WORK TO BE COMPLETED: Only the number is wanted: how many lines of the data contain "candidate"?

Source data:
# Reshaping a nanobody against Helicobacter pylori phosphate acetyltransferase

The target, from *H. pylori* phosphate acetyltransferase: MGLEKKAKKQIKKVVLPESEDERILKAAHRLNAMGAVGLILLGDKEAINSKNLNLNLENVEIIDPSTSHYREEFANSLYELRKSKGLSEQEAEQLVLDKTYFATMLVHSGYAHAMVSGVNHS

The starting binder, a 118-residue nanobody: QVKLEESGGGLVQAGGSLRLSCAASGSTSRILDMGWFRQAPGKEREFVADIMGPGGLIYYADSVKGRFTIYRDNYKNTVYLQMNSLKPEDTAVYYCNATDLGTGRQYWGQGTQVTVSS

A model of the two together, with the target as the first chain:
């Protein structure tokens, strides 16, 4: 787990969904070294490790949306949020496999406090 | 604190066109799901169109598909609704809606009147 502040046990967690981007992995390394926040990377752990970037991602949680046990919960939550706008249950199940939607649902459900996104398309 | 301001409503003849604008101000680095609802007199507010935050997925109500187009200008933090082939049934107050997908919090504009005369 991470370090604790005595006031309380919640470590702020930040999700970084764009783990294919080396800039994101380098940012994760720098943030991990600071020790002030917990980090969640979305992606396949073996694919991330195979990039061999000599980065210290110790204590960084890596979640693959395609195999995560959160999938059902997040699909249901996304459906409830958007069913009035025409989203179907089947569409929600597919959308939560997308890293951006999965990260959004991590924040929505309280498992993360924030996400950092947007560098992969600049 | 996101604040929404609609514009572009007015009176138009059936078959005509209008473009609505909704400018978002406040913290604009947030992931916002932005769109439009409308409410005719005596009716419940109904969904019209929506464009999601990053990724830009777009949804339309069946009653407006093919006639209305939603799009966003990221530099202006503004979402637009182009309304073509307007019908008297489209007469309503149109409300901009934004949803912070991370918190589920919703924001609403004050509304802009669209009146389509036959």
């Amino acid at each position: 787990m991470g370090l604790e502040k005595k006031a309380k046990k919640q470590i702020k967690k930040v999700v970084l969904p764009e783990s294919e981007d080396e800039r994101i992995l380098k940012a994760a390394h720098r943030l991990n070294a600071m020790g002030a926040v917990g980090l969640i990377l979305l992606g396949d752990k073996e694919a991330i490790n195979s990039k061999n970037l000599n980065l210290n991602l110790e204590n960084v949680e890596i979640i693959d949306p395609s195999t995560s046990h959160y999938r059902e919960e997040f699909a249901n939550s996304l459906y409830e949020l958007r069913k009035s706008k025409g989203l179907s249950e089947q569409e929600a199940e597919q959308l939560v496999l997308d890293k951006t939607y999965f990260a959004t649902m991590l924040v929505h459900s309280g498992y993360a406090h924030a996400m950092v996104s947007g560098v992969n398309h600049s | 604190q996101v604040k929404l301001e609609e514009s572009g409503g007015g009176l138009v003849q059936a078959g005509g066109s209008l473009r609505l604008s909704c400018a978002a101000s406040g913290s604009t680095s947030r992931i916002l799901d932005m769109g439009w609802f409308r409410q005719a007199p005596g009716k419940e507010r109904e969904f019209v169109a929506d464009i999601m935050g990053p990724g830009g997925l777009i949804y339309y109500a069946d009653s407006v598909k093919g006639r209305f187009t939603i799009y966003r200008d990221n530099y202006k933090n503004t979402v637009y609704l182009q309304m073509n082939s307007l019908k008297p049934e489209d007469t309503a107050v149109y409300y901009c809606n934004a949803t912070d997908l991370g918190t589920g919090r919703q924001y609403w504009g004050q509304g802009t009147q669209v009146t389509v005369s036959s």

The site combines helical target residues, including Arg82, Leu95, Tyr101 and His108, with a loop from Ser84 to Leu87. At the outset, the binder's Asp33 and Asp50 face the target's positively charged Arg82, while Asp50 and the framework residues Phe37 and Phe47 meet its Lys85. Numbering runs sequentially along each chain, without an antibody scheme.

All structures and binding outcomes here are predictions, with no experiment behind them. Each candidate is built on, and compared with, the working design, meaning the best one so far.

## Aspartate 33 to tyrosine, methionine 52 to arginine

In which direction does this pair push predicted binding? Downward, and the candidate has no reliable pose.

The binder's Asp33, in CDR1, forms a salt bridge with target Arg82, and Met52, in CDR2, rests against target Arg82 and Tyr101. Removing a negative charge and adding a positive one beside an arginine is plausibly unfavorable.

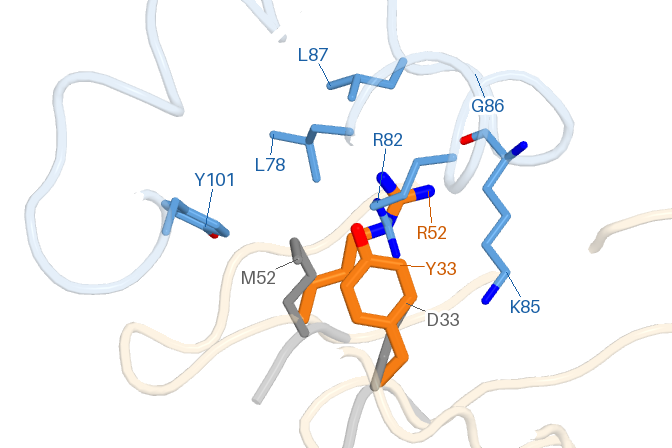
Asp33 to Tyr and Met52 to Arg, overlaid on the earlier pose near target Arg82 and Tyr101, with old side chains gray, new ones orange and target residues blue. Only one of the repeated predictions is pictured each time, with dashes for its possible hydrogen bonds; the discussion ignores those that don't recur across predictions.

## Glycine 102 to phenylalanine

FINISHED TASK: 2